A Posterior-Predictive Variance Decomposition for Epistemic and Aleatoric Uncertainty in Wind Power Forecasting
For wind power forecasters, this provides a principled way to separate irreducible noise from model uncertainty, enabling better risk assessment and model improvement.
This paper derives an explicit decomposition of total predictive uncertainty into aleatoric and epistemic components for wind power forecasting, using the law of total variance with heteroscedastic neural network regression and Bayesian posterior approximation. The method is validated through synthetic and real-world experiments, showing theoretically consistent behavior of the decomposed uncertainties.

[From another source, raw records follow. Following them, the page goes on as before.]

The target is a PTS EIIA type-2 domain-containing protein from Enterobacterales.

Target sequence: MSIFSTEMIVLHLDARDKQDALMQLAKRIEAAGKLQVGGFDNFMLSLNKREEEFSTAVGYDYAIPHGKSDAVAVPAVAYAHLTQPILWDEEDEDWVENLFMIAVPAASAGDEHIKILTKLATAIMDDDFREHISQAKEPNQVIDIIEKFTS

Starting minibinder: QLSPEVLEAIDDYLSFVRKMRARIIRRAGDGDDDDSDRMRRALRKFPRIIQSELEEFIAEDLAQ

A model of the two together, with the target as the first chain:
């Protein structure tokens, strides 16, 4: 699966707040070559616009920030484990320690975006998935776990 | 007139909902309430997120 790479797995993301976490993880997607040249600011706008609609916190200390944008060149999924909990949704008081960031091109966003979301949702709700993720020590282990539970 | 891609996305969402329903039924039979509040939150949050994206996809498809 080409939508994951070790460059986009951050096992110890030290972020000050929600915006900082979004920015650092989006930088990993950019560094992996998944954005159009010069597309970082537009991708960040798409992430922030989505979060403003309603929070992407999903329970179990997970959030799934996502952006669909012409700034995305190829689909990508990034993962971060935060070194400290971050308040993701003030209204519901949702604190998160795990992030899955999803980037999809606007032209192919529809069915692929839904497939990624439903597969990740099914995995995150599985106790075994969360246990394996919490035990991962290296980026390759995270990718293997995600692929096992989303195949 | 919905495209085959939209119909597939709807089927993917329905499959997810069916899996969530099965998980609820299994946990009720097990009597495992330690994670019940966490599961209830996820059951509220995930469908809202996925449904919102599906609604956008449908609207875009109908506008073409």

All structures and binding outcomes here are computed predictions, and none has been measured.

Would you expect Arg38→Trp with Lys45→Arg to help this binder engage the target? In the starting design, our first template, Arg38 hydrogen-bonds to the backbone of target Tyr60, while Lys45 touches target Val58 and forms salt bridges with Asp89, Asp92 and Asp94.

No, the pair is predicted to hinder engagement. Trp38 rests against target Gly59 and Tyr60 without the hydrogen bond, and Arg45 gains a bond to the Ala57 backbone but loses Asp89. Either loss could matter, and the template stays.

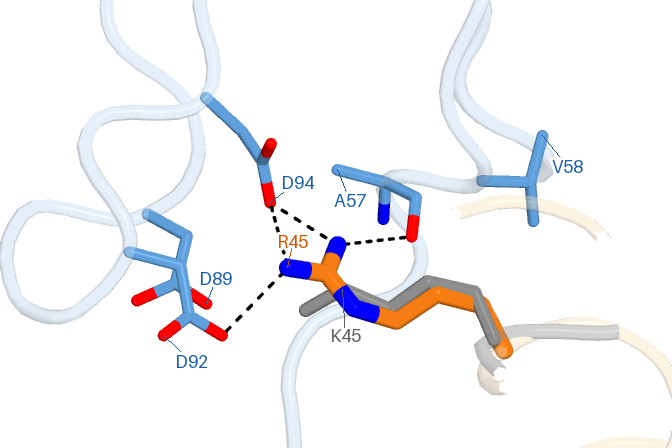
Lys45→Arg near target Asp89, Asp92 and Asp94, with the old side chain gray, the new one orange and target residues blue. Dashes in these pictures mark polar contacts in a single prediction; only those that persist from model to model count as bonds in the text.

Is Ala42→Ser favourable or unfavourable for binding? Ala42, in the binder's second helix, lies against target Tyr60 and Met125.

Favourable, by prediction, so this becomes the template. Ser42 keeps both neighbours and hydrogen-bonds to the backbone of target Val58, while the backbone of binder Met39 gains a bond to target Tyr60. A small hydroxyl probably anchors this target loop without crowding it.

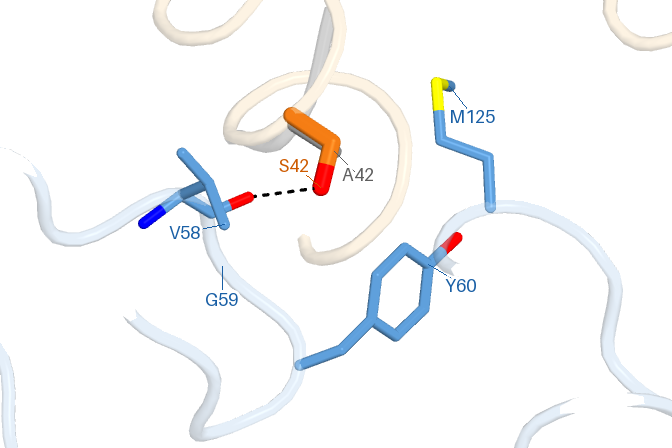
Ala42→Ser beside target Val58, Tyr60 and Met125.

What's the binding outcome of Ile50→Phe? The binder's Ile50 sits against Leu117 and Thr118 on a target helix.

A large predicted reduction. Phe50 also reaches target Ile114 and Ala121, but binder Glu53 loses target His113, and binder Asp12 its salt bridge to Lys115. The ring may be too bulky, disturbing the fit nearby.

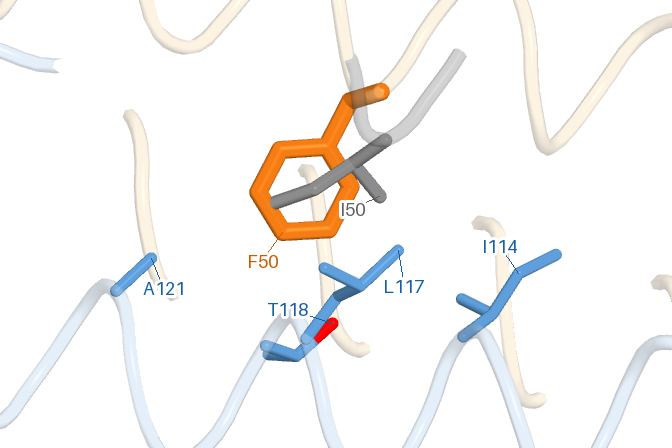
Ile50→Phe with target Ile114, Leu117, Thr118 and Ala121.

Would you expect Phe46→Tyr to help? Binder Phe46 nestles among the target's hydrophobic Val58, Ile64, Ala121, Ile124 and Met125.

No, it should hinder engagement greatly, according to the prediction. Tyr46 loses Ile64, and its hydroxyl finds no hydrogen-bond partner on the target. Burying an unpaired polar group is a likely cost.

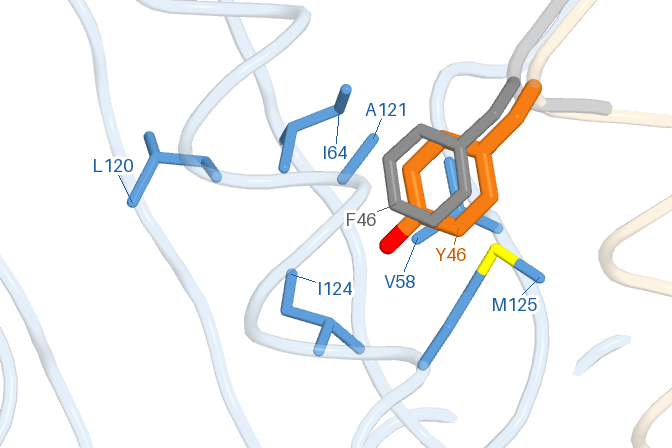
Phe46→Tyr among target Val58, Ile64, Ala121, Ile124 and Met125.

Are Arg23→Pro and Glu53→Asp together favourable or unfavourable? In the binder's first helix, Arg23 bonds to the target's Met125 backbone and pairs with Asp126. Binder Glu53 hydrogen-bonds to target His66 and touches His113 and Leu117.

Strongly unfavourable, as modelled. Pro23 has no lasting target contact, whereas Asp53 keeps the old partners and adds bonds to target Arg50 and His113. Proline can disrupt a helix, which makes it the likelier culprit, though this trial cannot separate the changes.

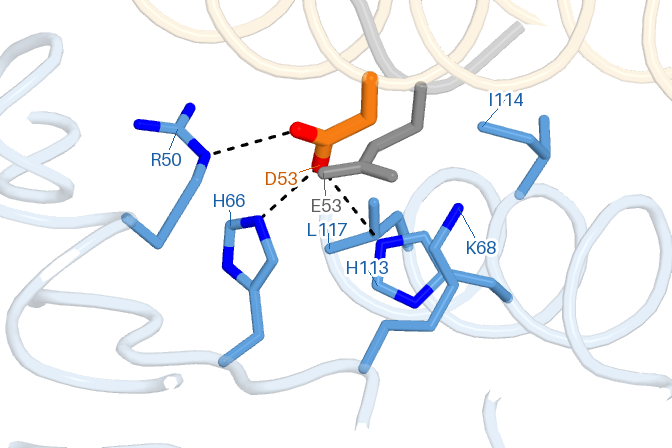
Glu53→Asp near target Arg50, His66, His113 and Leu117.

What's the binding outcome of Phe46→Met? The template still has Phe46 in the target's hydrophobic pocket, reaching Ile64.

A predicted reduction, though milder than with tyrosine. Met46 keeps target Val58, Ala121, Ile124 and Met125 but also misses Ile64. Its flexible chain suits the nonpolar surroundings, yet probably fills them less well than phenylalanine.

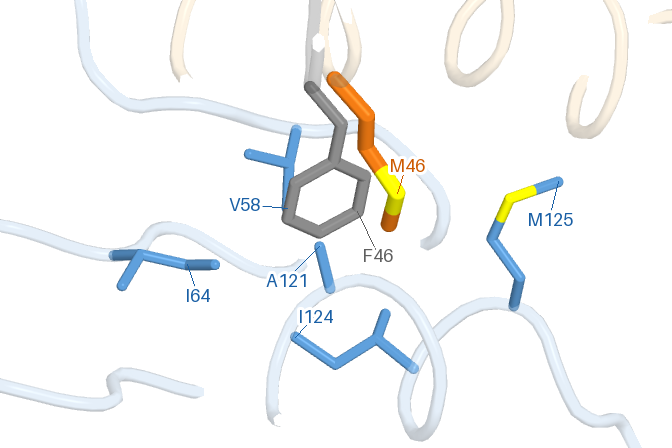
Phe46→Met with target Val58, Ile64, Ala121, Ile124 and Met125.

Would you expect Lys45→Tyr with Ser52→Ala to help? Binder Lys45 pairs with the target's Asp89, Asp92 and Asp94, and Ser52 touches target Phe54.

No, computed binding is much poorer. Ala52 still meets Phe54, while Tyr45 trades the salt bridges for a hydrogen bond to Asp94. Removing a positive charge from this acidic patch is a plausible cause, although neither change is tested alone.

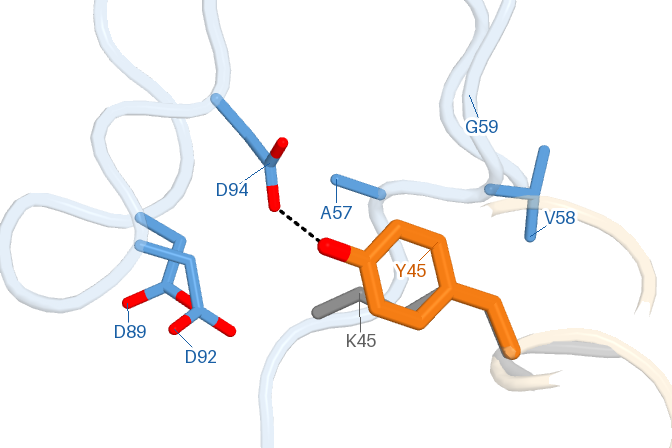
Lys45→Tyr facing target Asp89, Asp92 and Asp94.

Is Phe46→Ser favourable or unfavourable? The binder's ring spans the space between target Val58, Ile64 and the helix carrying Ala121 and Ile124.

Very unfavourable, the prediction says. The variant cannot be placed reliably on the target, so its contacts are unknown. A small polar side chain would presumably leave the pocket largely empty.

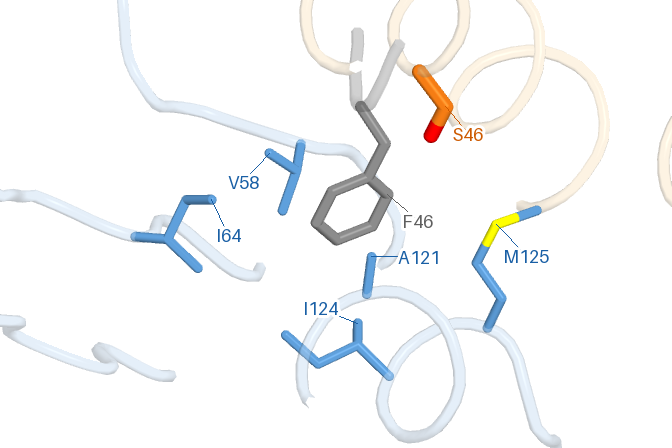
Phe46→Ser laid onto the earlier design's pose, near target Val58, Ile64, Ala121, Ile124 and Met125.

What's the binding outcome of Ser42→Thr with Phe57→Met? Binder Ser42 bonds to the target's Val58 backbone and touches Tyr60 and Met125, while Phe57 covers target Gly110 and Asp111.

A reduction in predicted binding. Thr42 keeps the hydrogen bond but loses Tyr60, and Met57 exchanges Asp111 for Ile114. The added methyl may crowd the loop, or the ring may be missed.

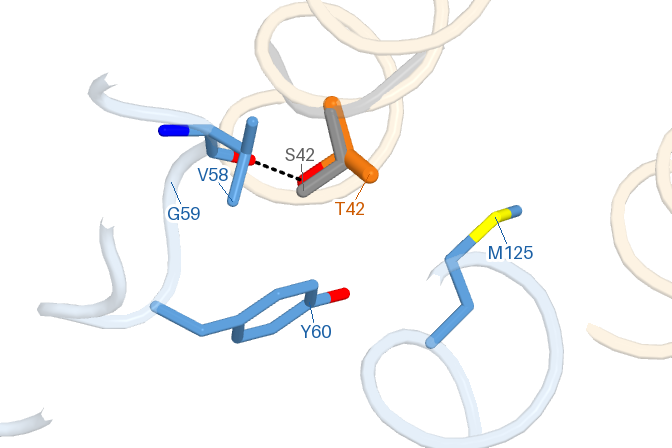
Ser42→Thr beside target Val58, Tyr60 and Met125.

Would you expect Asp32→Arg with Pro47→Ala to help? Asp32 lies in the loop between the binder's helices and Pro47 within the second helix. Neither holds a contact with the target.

Accurate wind power forecasting requires reliable uncertainty quantification, yet most existing methods report a single predictive uncertainty that conflates epistemic and aleatoric sources. This paper applies the law of total variance to the joint setting of heteroscedastic neural network regression and Bayesian posterior approximation, deriving an explicit decomposition of total uncertainty (TU) into aleatoric (AU) and epistemic (EU) components. The resulting estimators are compatible with standard posterior-approximation methods and with $β$-NLL training to regulate the mean--variance learning trade-off. A wind power--specific evaluation framework is proposed to validate disentanglement without access to ground-truth uncertainty labels, comprising three modules: controlled synthetic experiments to verify responses to heteroscedastic noise and distribution shift; data-property--driven validation on a real-world wind turbine SCADA dataset; and dataset-size scaling experiments to examine the predicted asymptotic behavior of EU. Across synthetic and real-world experiments, the decomposed AU and EU components respond in theoretically consistent directions to noise structure, distributional shift, and training-scale variation, supporting the theoretical consistency and operational utility of the proposed decomposition and evaluation protocol.